=== Section Start ===

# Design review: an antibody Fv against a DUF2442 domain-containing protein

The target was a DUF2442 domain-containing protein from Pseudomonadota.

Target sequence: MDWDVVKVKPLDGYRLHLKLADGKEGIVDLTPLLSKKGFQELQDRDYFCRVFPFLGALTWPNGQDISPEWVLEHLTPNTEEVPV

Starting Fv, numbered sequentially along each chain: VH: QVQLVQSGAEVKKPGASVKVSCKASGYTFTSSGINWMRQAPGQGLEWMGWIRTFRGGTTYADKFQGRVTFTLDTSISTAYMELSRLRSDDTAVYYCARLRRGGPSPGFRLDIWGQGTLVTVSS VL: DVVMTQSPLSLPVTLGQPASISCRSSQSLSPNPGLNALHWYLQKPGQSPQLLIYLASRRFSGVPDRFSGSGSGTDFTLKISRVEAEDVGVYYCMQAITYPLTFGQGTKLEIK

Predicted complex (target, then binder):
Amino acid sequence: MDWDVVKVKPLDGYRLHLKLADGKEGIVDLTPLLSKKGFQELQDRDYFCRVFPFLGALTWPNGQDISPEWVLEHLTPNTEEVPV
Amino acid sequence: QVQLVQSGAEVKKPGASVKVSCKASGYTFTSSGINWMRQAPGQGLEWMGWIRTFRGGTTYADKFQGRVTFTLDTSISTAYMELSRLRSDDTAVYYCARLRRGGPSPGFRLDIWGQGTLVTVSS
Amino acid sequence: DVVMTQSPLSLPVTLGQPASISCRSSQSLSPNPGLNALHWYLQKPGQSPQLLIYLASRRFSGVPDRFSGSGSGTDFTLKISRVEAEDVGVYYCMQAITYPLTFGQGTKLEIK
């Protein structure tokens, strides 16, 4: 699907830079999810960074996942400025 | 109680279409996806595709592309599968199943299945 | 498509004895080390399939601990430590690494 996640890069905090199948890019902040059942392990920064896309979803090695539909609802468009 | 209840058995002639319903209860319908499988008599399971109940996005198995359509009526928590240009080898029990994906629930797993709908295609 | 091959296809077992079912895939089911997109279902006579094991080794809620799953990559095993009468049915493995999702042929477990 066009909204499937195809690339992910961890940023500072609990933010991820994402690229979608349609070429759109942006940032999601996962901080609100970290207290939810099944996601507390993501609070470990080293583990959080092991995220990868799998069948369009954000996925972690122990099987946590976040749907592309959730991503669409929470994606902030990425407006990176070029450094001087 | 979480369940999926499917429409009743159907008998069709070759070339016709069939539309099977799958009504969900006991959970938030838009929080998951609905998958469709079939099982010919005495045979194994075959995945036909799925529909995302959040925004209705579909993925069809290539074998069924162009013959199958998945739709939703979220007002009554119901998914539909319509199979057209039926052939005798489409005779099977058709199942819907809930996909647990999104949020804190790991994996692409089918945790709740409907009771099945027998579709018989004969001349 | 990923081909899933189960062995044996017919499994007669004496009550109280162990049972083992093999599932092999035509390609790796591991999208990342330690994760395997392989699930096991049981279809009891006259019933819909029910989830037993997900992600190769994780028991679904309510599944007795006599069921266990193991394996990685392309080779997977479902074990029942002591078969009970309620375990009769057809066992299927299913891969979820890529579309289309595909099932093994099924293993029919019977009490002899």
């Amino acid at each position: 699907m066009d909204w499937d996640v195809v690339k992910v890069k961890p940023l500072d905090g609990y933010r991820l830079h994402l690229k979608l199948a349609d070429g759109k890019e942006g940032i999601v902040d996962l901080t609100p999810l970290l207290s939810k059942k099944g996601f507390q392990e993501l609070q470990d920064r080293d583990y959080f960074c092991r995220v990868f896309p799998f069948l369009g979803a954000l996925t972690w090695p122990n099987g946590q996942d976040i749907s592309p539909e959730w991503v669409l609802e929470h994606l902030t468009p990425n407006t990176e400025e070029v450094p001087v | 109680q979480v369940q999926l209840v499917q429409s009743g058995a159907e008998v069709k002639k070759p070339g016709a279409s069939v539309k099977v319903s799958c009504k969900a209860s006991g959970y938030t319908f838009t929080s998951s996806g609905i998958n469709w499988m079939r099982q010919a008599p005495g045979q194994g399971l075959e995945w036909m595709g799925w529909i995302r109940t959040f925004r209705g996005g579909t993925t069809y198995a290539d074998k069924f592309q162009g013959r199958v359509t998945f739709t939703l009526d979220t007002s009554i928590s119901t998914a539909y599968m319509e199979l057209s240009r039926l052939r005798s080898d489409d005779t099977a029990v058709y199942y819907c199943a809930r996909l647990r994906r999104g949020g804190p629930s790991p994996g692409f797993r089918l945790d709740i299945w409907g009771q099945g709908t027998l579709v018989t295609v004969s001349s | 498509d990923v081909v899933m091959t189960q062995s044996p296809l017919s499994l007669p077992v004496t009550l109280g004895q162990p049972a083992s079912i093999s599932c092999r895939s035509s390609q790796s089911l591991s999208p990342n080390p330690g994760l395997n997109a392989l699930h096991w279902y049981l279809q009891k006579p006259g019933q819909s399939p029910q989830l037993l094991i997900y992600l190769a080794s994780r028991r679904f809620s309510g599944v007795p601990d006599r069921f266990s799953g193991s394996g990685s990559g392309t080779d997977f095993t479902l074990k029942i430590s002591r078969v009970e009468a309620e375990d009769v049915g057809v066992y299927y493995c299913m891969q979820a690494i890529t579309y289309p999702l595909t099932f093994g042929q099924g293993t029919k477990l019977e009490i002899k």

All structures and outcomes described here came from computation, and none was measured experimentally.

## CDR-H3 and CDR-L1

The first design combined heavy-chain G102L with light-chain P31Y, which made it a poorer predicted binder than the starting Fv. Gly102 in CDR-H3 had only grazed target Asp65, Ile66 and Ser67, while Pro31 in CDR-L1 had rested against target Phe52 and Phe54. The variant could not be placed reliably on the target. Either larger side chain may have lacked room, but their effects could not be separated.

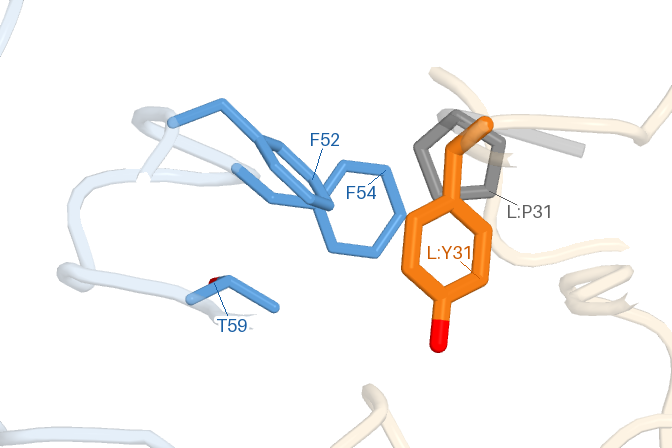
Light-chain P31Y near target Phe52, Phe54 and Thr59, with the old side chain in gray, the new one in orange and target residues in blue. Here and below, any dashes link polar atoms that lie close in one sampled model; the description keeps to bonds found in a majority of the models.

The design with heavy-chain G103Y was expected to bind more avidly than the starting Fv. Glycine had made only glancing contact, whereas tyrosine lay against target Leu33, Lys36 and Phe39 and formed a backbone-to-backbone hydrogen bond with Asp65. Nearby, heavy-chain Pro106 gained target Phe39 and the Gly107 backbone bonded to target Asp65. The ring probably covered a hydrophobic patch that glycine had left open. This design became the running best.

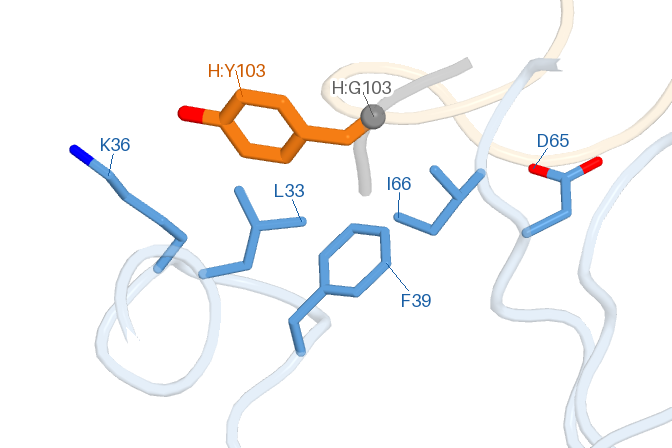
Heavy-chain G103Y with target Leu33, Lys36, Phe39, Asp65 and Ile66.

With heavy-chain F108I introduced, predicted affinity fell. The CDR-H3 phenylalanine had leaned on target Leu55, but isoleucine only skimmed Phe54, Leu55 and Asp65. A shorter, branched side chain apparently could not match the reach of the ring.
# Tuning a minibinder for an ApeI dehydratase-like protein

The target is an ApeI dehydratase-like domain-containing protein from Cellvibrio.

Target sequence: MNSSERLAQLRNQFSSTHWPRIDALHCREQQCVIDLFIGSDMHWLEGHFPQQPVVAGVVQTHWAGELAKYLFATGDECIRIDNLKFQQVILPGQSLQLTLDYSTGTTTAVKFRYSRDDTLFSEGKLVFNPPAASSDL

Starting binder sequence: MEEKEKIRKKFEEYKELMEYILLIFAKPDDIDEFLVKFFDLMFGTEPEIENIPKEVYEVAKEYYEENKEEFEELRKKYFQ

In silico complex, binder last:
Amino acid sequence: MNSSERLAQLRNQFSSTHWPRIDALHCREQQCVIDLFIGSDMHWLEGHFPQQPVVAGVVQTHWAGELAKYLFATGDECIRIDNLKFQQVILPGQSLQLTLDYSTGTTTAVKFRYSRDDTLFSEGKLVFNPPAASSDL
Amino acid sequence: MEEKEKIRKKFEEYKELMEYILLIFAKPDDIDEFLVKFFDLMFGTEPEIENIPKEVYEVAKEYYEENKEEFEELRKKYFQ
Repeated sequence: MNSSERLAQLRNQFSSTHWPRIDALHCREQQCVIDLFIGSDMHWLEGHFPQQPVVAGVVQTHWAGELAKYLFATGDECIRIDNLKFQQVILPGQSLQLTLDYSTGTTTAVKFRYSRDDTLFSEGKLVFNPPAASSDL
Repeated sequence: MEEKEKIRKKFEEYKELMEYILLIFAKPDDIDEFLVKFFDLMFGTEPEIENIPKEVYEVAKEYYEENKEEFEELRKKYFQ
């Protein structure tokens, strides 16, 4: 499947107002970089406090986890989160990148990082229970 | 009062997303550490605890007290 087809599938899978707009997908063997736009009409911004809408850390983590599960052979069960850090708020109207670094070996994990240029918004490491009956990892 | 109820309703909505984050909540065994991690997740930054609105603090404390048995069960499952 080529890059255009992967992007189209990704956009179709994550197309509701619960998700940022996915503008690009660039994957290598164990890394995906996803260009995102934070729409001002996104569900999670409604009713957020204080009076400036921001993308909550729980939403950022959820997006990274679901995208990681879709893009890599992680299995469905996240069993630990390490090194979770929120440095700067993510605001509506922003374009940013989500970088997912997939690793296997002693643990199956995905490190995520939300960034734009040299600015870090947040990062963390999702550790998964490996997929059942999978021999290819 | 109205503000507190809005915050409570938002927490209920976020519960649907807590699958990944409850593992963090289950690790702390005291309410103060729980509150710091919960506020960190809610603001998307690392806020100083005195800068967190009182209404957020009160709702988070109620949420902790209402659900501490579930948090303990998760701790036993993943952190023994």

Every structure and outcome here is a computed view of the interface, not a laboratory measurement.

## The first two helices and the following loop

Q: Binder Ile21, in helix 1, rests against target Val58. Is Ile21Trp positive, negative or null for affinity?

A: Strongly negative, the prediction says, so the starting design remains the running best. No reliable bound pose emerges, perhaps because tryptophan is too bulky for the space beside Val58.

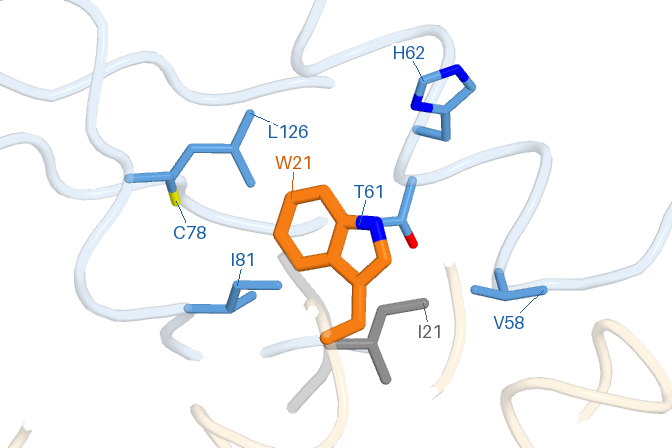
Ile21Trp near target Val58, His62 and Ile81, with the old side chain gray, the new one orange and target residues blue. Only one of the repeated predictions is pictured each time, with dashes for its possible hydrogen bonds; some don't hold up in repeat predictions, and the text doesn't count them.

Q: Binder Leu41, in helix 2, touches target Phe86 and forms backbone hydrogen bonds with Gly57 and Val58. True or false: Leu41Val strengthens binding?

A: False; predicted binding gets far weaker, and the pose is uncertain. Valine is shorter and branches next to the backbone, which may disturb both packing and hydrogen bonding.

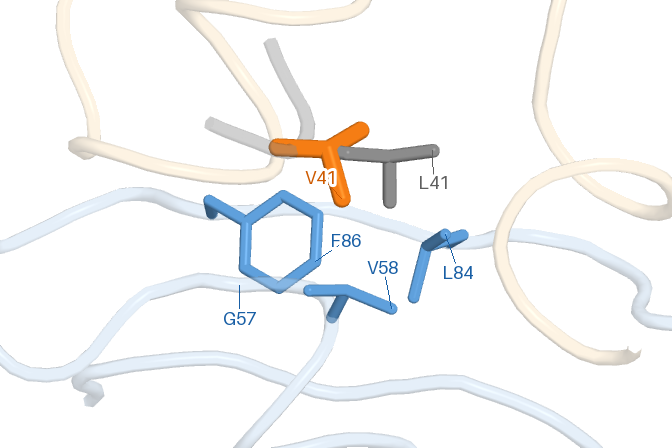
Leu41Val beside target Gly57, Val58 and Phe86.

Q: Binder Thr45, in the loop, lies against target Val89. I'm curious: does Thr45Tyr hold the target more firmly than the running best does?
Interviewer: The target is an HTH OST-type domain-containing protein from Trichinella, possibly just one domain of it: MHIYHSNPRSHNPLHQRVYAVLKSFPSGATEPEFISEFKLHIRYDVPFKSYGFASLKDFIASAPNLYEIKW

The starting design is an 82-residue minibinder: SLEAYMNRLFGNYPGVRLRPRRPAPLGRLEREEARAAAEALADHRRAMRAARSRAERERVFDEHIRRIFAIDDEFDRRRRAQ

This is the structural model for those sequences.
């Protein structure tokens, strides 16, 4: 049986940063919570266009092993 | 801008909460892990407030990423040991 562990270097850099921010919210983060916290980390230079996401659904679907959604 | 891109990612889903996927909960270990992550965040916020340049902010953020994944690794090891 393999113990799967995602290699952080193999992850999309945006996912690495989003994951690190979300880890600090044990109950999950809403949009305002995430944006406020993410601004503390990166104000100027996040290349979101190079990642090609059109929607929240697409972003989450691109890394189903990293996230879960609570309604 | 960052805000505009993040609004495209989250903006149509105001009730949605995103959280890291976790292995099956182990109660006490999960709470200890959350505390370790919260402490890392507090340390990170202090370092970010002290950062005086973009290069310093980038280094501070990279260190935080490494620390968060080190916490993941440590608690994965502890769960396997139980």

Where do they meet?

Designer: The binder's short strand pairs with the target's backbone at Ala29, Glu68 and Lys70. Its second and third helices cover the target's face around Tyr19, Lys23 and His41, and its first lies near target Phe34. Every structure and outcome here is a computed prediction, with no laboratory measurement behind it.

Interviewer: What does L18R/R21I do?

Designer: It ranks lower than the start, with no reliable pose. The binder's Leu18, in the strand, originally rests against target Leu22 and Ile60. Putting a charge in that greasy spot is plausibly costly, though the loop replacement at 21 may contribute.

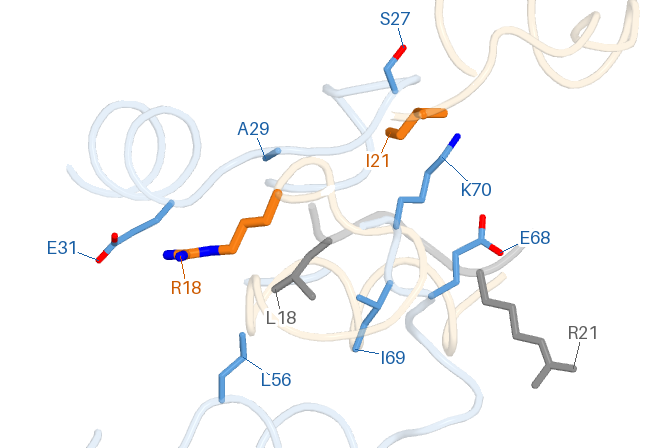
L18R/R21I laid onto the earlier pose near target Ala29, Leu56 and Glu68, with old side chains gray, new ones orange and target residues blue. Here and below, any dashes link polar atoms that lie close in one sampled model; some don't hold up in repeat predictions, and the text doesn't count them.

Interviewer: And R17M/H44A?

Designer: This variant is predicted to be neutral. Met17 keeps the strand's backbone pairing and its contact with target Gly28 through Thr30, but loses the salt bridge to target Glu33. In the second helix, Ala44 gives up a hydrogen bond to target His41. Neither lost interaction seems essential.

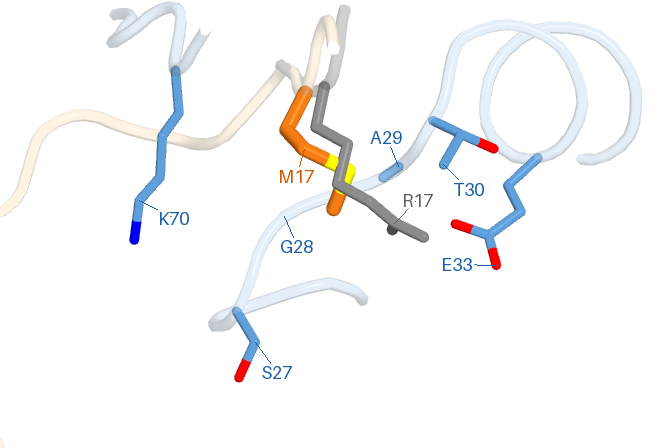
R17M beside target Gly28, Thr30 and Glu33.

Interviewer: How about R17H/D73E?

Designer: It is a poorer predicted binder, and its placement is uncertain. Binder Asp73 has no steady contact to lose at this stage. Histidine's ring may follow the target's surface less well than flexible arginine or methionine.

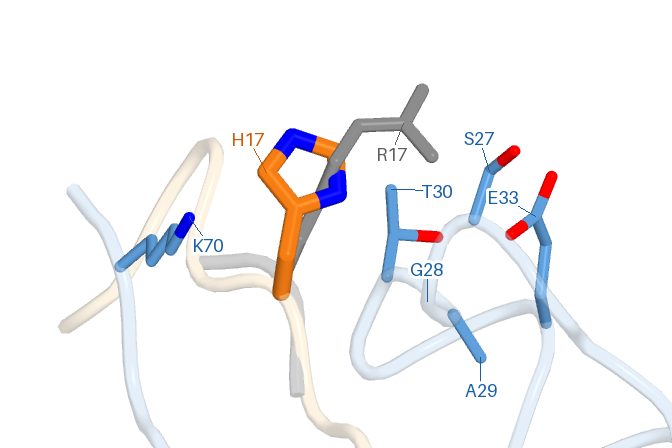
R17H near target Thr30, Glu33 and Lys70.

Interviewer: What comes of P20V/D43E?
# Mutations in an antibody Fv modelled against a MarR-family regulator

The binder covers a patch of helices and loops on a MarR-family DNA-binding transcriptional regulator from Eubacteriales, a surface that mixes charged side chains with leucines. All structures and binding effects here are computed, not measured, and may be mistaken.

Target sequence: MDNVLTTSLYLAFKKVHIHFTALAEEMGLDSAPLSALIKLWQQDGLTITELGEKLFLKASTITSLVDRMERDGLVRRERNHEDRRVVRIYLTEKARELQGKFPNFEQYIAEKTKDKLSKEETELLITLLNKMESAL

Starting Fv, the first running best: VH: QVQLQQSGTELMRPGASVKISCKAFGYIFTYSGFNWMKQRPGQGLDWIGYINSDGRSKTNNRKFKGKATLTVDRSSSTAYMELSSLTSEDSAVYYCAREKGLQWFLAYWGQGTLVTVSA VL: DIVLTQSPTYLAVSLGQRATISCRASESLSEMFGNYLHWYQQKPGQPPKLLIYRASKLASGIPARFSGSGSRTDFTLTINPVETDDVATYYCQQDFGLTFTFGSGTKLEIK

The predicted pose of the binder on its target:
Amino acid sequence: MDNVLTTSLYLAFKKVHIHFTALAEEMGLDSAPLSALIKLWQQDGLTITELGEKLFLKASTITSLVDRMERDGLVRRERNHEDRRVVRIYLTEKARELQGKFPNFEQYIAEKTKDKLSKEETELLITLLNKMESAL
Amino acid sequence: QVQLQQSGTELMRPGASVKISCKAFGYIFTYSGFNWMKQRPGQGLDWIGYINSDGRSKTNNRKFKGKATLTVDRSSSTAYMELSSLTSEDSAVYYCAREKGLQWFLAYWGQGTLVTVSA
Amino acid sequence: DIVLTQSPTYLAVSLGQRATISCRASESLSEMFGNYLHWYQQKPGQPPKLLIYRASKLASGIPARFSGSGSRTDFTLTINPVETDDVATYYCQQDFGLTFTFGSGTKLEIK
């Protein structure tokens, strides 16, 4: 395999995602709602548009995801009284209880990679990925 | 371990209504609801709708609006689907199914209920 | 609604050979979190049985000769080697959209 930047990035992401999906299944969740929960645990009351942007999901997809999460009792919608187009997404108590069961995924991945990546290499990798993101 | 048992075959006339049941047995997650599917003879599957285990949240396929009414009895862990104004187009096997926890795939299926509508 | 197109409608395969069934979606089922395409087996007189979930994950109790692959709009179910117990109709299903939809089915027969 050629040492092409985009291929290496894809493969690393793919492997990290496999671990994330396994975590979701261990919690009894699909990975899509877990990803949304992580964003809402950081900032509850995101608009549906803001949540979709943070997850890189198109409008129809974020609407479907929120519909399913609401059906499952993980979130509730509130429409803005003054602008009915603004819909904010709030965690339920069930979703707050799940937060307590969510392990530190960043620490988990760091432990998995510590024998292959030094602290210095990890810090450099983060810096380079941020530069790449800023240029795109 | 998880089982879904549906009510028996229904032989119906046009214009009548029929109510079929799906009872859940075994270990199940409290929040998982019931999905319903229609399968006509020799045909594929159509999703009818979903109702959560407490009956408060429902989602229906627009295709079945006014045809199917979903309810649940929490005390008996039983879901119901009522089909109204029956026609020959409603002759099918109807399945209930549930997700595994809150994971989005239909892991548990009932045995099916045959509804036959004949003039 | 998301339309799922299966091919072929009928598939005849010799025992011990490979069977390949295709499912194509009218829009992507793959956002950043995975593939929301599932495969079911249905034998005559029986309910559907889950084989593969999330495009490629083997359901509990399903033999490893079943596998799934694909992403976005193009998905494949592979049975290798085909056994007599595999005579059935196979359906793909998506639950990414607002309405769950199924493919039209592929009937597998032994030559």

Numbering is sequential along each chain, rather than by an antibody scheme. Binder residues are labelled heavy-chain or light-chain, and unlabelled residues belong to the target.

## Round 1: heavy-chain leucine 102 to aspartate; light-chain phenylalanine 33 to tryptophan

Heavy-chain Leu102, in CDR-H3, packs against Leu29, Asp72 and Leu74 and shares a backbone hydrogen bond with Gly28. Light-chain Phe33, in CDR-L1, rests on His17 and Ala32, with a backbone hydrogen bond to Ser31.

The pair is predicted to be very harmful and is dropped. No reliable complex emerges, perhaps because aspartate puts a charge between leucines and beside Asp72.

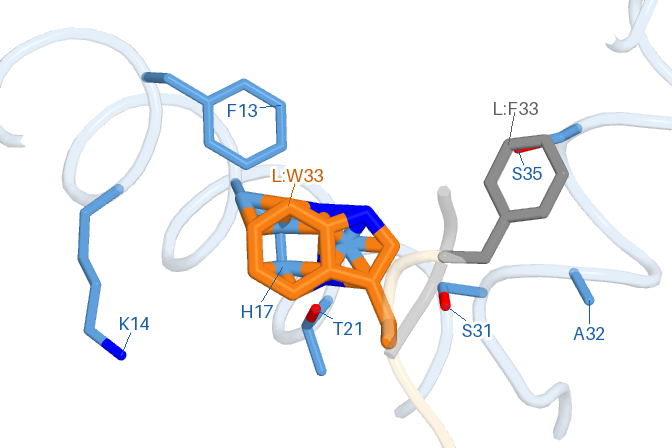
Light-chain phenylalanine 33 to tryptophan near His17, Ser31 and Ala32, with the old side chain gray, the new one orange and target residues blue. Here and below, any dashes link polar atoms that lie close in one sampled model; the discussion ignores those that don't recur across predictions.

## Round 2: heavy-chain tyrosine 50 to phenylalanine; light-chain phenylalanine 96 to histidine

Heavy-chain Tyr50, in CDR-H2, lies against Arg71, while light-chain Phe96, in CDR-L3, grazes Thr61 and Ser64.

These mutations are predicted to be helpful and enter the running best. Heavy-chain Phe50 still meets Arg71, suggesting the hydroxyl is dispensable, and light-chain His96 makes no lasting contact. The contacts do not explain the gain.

=== Section End ===

_WHAT IS NEEDED_.
Where a line of the data holds the word "MDWDVVKVKPLDGYRLHLKLADGKEGIVDLTPLLSKKGFQELQDRDYFCRVFPFLGALTWPNGQDISPEWVLEHLTPNTEEVPV", copy that line.

_RESULT FOR THIS EXERCISE_.
Target sequence: MDWDVVKVKPLDGYRLHLKLADGKEGIVDLTPLLSKKGFQELQDRDYFCRVFPFLGALTWPNGQDISPEWVLEHLTPNTEEVPV
Amino acid sequence: MDWDVVKVKPLDGYRLHLKLADGKEGIVDLTPLLSKKGFQELQDRDYFCRVFPFLGALTWPNGQDISPEWVLEHLTPNTEEVPV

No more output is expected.